Em um período curto de quatro dias, Jaber e sua equipe entraram e saíram de oito aeronaves, entre aviões bandeirantes e helicópteros, para falar a diferentes públicos – de autoridades e profissionais da saúde do Chuí a gestores de abrigos e internos de orfanatos em Porto Alegre.

Prevenção. "O que estamos tentando fazer é aliar a prevenção ao trabalho de repressão. O que a gente quer é dificultar a formação de mão de obra na fronteira. O usuário de droga da fronteira tende a se transformar em mão de obra especializada – conhece o terreno, sabe os caminhos", afirma o major-brigadeiro José Geraldo Malta, comandante da FAB na Ágata 5.

Jaber explica que a intenção não é aprofundar o debate sobre as drogas. E evita temas polêmicos, como a discussão sobre a legalização ou não. "A intenção não é levar cura, mas semear ações que impeçam principalmente os jovens de adquirir doença mental. Porque a dependência química é uma doença", afirma Jaber.
 

Até música pop é usada para atrair os jovens 19 Ago 2012  


Para atingir também adolescentes, os homens do Exército e a equipe de profissionais especializada em dependência química adotam estratégias diferenciadas. Se para as crianças falaram sobre a importância de não colocar "coisas sujas" no organismo, para os jovens o tom era mais motivacional. A equipe chegou a cantar trecho de O Sol, de Jota Quest: "E se quiser saber pra onde eu vou/ pra onde tenha sol/ é pra lá que eu vou".

A mensagem principal, porém, é sobre a formação dos centros de tratamento comunitário, onde famílias e usuários de droga encontram apoio. "A gente não tem repostas prontas. Elaboramos com as famílias a melhor maneira de lidar com cada caso, explica Ângela, coordenadora pedagógica do centro de tratamento que funciona na Câmara Comunitária da Barra.

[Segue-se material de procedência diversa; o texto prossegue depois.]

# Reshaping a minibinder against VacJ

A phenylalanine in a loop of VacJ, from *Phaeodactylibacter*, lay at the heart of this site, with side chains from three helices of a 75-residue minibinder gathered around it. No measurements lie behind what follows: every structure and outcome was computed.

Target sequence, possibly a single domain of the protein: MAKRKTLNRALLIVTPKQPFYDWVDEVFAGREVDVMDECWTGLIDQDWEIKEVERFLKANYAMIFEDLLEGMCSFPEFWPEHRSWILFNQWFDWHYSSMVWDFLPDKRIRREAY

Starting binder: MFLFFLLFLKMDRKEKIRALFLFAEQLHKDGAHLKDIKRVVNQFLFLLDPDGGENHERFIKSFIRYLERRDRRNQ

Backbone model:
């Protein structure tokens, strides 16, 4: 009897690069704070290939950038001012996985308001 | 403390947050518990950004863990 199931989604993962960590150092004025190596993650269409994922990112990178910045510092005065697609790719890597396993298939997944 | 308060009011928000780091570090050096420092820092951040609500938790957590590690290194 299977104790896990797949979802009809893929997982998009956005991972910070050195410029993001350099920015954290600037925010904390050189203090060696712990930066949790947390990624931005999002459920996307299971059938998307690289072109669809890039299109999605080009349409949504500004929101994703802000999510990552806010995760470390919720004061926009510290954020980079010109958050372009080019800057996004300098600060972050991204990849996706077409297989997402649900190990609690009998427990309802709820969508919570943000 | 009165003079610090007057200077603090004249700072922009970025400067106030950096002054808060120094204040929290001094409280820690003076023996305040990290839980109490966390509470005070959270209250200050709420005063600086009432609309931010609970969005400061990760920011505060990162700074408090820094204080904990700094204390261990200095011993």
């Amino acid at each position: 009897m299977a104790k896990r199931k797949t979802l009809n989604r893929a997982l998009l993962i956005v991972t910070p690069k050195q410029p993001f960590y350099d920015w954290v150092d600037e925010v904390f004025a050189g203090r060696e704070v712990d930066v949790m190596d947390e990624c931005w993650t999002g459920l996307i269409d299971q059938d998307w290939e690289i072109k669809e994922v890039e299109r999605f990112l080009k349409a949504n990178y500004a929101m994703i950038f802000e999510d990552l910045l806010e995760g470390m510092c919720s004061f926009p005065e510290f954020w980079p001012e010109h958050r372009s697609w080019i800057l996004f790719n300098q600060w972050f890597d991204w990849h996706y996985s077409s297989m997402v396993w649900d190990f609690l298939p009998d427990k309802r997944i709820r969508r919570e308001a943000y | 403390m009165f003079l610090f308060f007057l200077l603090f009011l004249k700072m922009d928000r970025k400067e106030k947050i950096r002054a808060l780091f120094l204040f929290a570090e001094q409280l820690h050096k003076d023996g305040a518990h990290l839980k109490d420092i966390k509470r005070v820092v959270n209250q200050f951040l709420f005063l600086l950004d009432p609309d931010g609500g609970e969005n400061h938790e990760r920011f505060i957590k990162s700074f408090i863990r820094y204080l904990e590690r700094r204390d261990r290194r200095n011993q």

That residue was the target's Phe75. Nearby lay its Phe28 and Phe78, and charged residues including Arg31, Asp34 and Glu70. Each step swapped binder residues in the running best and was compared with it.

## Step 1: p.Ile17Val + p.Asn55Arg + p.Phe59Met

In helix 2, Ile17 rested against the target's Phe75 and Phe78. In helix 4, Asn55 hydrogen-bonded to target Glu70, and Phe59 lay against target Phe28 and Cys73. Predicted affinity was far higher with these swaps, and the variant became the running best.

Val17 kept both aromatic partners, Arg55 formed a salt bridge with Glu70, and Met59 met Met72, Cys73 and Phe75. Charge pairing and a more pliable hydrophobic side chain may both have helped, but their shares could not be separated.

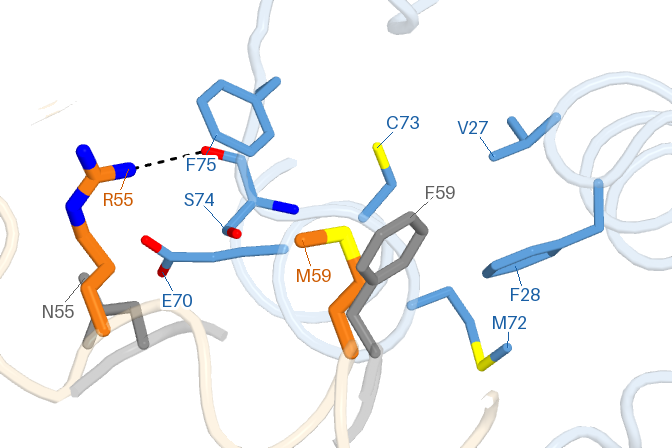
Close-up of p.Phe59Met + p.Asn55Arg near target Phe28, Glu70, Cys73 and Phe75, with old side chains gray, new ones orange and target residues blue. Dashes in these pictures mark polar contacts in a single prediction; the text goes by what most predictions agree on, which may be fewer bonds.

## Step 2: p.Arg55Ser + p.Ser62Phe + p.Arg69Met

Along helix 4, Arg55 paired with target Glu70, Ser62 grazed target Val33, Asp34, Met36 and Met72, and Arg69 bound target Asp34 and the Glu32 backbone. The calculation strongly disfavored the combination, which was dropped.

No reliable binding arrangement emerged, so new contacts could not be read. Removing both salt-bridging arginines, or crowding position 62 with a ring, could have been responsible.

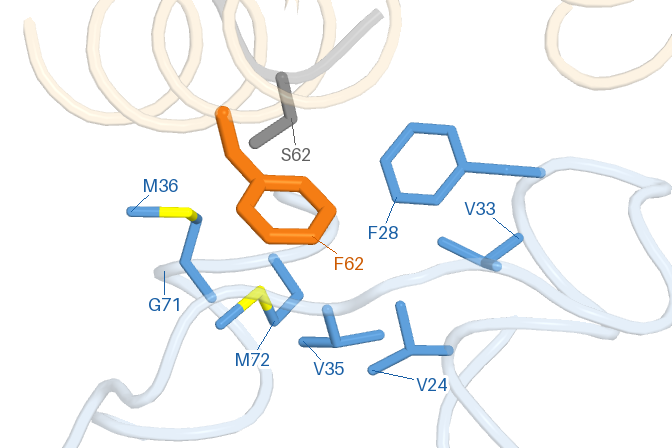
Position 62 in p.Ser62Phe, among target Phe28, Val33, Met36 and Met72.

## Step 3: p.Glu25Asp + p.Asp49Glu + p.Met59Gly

Ângela era diretora de escola quando o filho de 15 anos passou a usar maconha e, mais tarde, cocaína. "Você se pergunta onde errou, como deixou aquilo acontecer. Depois, decide que vai consertar o que falhou. É preciso a família também se tratar para entender que não foi erro de ninguém, que é uma doença."

No centro, o psiquiatra Jorge Jaber, do Rio, montou curso de formação de conselheiro em dependência química para o público leigo, com um ano de duração. "É preciso formar mão de obra para lidar com esse problema. Temos experiências positivas com a recuperação de dependentes químicos em grupos comunitários, acompanhados por leigos, que são supervisionados por equipes de psiquiatras. Pode ser a solução para municípios pequenos, sem estrutura, ou para os grandes municípios, com atendimento superlotado", afirma.

A proposta é levar esses cursos de formação para os locais mais distantes, seja por aulas em videoconferência, seja por curso a distância, que ainda será formatado. A partir das palestras que deu, Jaber já foi procurado por gestores de abrigos de Porto Alegre e pela Secretaria de Saúde de Foz do Iguaçu.

Contra o crime. A Operação Ágata combate os chamados crimes de fronteira – contrabando, tráfico de drogas, transporte de carros roubados para o exterior. Na quinta edição, Forças Armadas, Polícia Federal e outros 20 órgãos do governo atuam em um trecho de 3 mil quilômetros, entre Chuí (RS) e Açorizal (MS).

Dez mil militares participam da ação. Iniciada em 6 de agosto, apreendeu na primeira semana 12 mil quilos de explosivos, R$ 40 mil em notas falsas, 6 mil quilos de drogas, entre outros materiais ilícitos, segundo relatório liberado em 13 de agosto. Os trabalhos terminam amanhã.

"Não é a operação com maior número de apreensão, mas é a que mais desestrutura o crime, por causa da presença ostensiva das Forças Armadas", diz o major Bruno Pedra.